Under Montana, Indian tribes lack civil authority over the conduct of non-Indians on non-Indian land which is located on a reservation. An exception to Montana is where the non-Indian had entered into a consensual relationship with the tribe. Here, the hotel complex was surrounded by the reservation and received numerous services from the tribe. The District Court granted summary judgment to the tribe and the Tenth Circuit Court of Appeals affirmed.

== Supreme Court ==
Chief Justice William Rehnquist delivered the opinion of a unanimous court. Rehnquist stated that while Indian tribes have unique attributes of sovereignty over both their members and their territory, they do not have civil authority past those limits, with minor exceptions. The tribe's imposition of a tax upon nonmembers on non-Indian fee land within the reservation was presumptively invalid without establishing that the tax was related to a consensual relationship with Atkinson.

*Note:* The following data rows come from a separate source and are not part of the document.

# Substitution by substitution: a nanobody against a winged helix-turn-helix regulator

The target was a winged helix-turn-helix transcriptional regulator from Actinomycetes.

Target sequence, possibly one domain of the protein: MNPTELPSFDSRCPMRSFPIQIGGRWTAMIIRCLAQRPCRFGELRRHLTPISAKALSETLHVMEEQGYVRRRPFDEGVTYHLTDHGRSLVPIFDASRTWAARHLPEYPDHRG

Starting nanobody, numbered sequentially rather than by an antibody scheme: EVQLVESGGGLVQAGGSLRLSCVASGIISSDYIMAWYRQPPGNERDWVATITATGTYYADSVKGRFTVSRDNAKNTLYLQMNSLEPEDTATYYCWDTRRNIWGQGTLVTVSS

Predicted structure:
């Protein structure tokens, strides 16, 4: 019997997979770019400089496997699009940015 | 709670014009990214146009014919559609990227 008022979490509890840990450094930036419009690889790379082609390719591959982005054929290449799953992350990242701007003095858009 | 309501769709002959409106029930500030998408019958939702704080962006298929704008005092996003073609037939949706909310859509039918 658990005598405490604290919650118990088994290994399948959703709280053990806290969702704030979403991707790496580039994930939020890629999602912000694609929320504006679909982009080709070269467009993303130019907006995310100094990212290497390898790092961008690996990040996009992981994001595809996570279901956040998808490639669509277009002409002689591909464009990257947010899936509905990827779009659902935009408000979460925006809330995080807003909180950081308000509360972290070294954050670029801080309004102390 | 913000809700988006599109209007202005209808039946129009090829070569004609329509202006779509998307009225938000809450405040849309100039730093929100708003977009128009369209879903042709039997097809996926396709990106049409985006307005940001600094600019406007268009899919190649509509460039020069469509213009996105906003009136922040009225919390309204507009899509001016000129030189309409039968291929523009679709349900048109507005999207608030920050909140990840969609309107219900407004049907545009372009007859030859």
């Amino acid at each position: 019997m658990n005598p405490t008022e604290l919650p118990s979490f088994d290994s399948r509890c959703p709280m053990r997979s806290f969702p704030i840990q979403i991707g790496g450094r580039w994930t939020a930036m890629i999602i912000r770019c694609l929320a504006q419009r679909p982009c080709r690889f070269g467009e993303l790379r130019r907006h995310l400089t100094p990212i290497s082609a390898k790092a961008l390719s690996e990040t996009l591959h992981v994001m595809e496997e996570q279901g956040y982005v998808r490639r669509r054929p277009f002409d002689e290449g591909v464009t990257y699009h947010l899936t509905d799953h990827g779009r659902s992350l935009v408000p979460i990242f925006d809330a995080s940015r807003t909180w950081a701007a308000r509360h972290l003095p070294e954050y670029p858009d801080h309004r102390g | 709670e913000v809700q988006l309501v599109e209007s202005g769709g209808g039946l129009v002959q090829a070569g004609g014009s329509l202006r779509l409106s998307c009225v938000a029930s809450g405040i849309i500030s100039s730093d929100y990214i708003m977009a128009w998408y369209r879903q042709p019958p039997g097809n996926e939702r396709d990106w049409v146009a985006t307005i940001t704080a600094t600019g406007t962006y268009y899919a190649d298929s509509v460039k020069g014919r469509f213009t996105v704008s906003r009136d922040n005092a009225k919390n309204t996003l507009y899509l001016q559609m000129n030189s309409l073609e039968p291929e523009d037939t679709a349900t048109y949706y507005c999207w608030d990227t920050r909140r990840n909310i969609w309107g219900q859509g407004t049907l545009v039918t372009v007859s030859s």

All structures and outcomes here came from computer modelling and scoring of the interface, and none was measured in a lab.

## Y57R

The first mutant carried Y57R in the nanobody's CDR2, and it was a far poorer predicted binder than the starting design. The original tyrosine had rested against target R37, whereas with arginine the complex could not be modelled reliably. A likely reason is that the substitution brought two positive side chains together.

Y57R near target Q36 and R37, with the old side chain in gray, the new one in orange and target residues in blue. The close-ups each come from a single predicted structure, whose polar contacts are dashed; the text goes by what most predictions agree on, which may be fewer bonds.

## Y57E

== Subsequent developments ==
The decision appeared to defy established Indian law, and significantly affected the ability of a tribe to build a significant tax base. The ruling significantly affected the Navajo's revenue in a negative manner. Although they still provided services, tax revenue had dropped from $1,167,000 to $881,000 in 2001. The tribe now requires a consent to taxes clause in all contracts.